Diskusi virtual bertema Di Balik Dapur Pemeriksaan Fakta yang diselenggarakan Aliansi Jurnalis Independen (AJI) Indonesia juga menghadirkan Digital News Producer dari Tempo, Angelina Anjar S. Kegiatan yang ditayangkan langsung melalui kanal YouTube AJI Indonesia ini diselenggarakan pada 17 Februari.
Angelina Anjar S–akrab disapa Arme katakan, WHO sempat menyebut terkait infodemi yang berdampak pada banyaknya bermunculan berita simpang siur. Paling parah, informasi palsu semakin cepat tersebar lewat media sosial.
Tantangan tersebut membuat pemeriksa fakta harus pandai menentukan skala prioritas. Alasannya, agar hoaks tidak cepat menyebar. Masyarakat sering menjadi sasaran empuk pusaran informasi bohong yang beredar.
Arme menyebutkan macam-macam hoaks. Pertama, misinformasi, terjadi saat sesorang menyebarkan hoaks tapi tidak tahu bahwa yang disebarkannya ternyata berita palsu. Kedua, disinformasi, di mana seseorang sadar bahwa yang disebarkannya merupakan hoaks, tetapi tetap menginformasikannya.
Penelitian di Kanada mencatat, hanya 25 persen responden yang bisa mengetahui apakah sebuah informasi dikatakan hoaks. Mirisnya, 35 dari 25 persen orang tersebut tetap gencar menyebarkannya.
“Kita harus tanggung jawab atas informasi yang kita sebarkan tersebut. Oleh karena itu, literasi sangat dibutuhkan,” papar Arme.
Masih kata Arme, tak jarang pemeriksa fakta kerap mendapat gangguan.
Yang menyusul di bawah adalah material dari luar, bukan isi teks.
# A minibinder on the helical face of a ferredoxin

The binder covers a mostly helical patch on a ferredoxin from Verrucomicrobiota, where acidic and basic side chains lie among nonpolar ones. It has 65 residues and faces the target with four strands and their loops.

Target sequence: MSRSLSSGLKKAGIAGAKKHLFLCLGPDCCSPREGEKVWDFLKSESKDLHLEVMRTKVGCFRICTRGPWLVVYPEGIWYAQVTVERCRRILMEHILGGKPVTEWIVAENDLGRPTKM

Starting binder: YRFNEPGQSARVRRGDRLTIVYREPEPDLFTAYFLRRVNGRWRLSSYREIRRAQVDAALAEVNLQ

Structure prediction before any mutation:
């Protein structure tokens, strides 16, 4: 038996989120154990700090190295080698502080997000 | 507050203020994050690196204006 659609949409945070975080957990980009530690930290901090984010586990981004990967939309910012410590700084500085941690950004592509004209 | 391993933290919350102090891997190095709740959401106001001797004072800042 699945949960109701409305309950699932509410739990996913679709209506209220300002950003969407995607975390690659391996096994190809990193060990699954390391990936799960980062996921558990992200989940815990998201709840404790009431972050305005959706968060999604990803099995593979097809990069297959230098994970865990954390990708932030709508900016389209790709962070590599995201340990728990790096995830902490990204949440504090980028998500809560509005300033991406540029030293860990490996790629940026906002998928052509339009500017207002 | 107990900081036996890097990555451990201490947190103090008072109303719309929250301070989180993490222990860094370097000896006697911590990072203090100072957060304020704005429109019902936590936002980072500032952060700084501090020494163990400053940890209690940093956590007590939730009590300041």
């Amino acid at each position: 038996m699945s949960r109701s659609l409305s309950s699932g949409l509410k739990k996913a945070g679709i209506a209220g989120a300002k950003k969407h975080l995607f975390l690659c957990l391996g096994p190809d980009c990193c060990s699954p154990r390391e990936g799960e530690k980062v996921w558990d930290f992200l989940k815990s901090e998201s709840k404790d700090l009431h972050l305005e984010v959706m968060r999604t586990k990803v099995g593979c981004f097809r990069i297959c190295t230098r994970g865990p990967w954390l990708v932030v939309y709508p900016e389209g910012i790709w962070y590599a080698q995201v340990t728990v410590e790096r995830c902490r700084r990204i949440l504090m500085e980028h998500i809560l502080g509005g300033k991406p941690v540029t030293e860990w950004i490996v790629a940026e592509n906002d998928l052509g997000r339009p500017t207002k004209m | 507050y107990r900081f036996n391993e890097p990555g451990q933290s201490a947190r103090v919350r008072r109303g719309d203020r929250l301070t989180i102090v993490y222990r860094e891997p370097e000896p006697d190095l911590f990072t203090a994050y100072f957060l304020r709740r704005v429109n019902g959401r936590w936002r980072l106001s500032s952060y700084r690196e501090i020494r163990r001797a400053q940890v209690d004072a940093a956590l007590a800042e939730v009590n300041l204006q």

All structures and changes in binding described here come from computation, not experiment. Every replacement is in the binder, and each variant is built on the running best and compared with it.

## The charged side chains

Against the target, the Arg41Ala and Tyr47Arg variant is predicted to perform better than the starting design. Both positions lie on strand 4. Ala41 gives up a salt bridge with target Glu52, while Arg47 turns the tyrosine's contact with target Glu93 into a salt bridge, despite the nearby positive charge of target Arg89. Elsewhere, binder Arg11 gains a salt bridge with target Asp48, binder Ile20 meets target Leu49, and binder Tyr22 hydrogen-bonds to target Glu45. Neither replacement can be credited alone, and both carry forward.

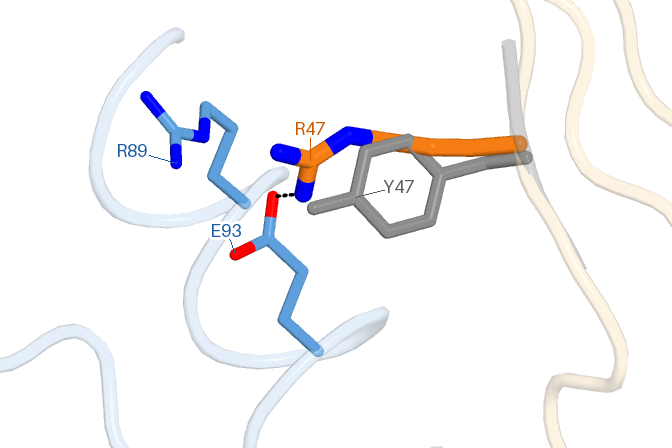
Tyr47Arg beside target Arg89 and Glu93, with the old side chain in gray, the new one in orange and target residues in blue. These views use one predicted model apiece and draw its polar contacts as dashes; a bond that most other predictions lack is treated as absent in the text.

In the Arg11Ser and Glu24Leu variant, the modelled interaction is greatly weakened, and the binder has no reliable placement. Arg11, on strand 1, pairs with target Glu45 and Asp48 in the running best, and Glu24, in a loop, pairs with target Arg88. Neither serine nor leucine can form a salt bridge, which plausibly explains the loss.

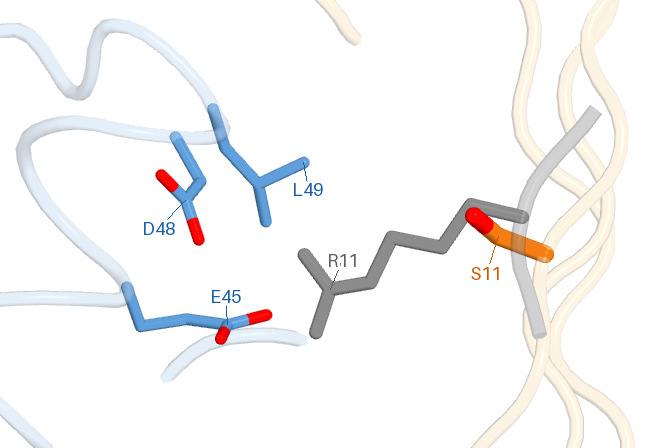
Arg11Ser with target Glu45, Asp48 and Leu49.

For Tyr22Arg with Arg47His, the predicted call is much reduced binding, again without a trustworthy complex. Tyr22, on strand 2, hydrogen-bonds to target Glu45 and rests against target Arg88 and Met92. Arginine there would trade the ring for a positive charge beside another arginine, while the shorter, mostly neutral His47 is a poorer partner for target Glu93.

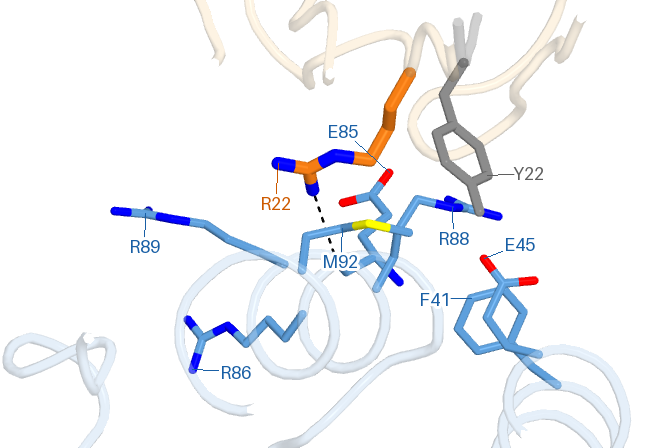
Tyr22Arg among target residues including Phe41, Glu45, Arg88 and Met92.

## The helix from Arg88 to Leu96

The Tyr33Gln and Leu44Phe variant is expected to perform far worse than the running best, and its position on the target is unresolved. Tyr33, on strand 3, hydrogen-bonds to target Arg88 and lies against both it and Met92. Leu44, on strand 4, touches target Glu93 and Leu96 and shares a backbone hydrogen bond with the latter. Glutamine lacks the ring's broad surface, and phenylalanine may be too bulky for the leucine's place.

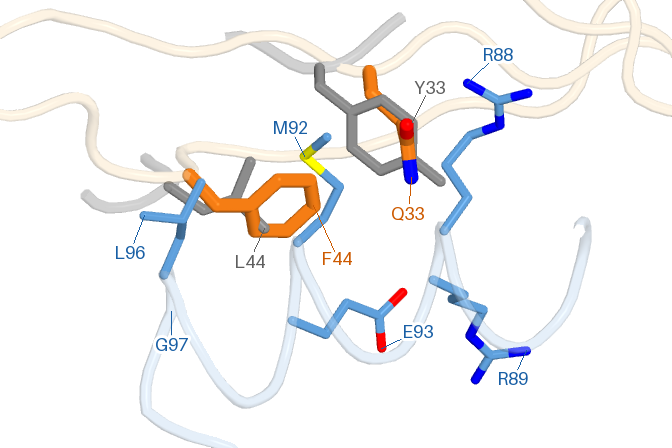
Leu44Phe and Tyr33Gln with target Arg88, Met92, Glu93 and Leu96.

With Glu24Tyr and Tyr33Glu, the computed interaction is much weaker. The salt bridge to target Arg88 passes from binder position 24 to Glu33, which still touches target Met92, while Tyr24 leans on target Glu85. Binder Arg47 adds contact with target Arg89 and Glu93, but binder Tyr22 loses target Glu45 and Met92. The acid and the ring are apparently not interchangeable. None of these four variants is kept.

Mulai dari pembulian sampai pemukulan. Padahal, tugas pemeriksa fakta hanya meluruskan hal-hal yang keliru. Tujuannya agar tidak terjadi misinformasi.
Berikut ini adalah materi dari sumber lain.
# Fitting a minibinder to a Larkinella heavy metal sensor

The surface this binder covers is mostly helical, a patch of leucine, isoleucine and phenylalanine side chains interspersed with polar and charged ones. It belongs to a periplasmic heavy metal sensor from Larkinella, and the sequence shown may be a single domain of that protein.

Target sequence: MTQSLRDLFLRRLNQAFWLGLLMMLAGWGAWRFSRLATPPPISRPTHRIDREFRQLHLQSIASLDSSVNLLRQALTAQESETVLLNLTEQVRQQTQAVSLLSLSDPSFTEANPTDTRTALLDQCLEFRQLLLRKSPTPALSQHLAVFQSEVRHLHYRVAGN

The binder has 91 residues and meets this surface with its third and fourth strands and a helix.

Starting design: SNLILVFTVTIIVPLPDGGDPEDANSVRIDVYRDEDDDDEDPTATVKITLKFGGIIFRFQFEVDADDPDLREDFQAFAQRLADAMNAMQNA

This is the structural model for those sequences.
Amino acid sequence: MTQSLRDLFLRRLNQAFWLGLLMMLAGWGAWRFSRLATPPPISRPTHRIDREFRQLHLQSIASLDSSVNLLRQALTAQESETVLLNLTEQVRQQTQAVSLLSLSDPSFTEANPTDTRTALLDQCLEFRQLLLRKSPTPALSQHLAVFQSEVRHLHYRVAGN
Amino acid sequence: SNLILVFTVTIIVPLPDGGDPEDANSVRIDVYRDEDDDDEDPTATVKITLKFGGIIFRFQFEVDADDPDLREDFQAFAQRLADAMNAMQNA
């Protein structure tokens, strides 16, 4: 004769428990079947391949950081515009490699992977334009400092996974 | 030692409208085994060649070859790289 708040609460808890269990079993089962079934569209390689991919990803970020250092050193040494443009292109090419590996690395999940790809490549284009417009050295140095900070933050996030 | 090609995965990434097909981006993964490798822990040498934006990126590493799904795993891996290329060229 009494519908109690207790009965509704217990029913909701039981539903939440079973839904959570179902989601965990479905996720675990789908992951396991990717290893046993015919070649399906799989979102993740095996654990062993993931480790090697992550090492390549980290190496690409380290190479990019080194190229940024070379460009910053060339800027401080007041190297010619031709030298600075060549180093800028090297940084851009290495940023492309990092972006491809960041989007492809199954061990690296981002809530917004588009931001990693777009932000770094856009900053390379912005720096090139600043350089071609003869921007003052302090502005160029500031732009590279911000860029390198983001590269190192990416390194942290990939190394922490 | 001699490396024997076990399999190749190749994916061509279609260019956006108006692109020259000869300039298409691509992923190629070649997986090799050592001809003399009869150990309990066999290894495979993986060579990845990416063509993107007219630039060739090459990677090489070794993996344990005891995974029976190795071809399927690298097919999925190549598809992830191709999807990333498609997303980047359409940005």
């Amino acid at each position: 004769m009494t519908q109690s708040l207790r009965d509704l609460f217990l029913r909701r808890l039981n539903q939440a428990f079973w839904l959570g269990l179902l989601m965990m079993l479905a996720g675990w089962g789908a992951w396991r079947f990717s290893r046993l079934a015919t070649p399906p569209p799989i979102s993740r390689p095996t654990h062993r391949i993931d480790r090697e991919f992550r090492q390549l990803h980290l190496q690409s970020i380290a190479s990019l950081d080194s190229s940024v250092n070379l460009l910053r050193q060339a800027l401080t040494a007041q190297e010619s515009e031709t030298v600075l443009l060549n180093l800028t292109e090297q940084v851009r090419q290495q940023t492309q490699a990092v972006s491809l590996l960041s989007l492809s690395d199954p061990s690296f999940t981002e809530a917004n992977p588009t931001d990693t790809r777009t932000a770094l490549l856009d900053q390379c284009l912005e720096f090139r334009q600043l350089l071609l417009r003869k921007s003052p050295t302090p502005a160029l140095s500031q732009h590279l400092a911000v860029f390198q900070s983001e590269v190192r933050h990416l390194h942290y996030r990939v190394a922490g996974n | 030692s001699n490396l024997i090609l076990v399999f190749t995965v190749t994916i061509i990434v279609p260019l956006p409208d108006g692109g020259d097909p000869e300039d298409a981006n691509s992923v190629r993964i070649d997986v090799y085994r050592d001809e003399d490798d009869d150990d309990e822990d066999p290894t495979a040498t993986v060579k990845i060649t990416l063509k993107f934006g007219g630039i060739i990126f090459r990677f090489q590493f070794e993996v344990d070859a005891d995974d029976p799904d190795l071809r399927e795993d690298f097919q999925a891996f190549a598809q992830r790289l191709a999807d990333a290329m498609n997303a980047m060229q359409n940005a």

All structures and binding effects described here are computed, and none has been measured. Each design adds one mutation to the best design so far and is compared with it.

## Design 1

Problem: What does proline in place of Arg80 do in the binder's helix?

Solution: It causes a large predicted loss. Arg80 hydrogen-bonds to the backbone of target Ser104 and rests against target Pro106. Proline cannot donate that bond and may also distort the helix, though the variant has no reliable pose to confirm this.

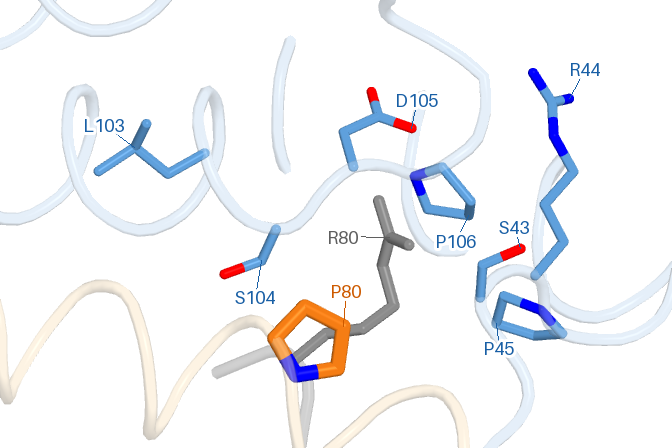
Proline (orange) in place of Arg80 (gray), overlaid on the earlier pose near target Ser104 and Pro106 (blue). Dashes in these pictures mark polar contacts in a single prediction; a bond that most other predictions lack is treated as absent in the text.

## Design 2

Terkadang beberapa media justru gemar membuat berita menyesatkan. Hal ini berdampak pada hilangnya kepercayaan masyarakat terhadapa media.
“Sampai ada orang yang mengatakan kepada saya bahwa media adalah teroris. Tidak hanya media yang harus terlibat, tetapi pemerintah juga harus terlibat untuk memerangi hoaks di masa pandemi ini,” pungkas Arme.